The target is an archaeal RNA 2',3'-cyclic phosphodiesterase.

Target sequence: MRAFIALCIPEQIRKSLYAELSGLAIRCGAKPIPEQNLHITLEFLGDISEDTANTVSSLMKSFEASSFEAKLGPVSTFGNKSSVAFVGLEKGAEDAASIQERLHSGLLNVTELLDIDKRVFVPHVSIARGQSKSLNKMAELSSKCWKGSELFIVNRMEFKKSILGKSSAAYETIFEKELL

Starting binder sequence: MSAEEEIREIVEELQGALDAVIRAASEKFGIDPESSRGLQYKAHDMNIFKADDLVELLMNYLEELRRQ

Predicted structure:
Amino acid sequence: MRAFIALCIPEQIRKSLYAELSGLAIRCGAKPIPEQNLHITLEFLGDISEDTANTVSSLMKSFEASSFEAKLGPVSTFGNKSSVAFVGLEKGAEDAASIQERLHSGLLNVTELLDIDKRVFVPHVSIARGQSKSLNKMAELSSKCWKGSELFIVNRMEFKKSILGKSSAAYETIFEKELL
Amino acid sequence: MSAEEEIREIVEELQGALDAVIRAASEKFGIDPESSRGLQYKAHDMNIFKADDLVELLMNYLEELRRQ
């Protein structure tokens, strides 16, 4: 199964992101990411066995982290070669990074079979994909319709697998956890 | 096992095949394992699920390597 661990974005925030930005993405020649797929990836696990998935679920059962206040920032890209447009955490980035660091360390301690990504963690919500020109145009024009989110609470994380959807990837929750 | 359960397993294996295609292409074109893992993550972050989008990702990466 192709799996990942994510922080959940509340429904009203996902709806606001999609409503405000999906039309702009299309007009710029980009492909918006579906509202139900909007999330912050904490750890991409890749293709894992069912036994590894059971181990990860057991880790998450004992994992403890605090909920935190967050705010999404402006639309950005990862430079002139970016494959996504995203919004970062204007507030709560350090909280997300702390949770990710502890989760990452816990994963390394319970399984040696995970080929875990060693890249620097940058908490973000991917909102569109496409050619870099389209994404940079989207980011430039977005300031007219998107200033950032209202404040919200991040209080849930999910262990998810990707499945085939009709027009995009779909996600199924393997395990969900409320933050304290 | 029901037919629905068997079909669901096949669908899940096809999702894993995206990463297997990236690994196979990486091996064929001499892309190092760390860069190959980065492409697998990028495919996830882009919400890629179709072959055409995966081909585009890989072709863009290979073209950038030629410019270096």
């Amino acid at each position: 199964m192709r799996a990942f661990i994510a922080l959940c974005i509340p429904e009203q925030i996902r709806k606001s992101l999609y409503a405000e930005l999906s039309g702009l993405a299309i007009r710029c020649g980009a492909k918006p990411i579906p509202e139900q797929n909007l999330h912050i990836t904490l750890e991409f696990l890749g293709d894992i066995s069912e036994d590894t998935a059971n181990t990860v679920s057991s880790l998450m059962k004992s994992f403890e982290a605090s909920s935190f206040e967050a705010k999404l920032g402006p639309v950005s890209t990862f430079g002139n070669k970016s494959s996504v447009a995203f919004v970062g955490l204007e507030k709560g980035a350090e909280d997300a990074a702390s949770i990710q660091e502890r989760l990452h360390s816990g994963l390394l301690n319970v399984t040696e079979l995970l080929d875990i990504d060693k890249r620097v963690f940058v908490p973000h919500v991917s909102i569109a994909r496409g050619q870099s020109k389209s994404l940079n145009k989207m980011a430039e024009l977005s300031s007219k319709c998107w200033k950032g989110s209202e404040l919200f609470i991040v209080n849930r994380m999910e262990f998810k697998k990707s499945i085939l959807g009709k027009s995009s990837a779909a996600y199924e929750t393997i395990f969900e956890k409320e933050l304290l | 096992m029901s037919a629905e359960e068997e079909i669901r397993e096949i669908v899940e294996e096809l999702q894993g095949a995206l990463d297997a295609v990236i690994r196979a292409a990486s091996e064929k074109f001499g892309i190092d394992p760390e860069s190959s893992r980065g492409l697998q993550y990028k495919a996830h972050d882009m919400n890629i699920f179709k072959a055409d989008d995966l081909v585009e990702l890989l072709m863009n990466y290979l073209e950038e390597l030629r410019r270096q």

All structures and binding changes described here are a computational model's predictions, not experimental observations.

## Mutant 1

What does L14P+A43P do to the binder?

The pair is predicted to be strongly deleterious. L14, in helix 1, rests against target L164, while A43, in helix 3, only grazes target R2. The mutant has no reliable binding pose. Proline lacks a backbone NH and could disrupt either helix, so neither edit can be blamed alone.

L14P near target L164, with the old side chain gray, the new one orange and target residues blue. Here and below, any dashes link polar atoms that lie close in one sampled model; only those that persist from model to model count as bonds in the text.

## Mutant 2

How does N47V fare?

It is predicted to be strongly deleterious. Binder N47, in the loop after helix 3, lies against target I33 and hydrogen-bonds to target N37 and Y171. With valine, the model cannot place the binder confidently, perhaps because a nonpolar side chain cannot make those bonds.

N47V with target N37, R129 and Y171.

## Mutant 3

▸ What to work on: Please give the number of lines in the data above that include the string "MSAEEEIREIVEELQGALDAVIRAASEKFGIDPESSRGLQYKAHDMNIFKADDLVELLMNYLEELRRQ", and nothing else.

▸ Response: 2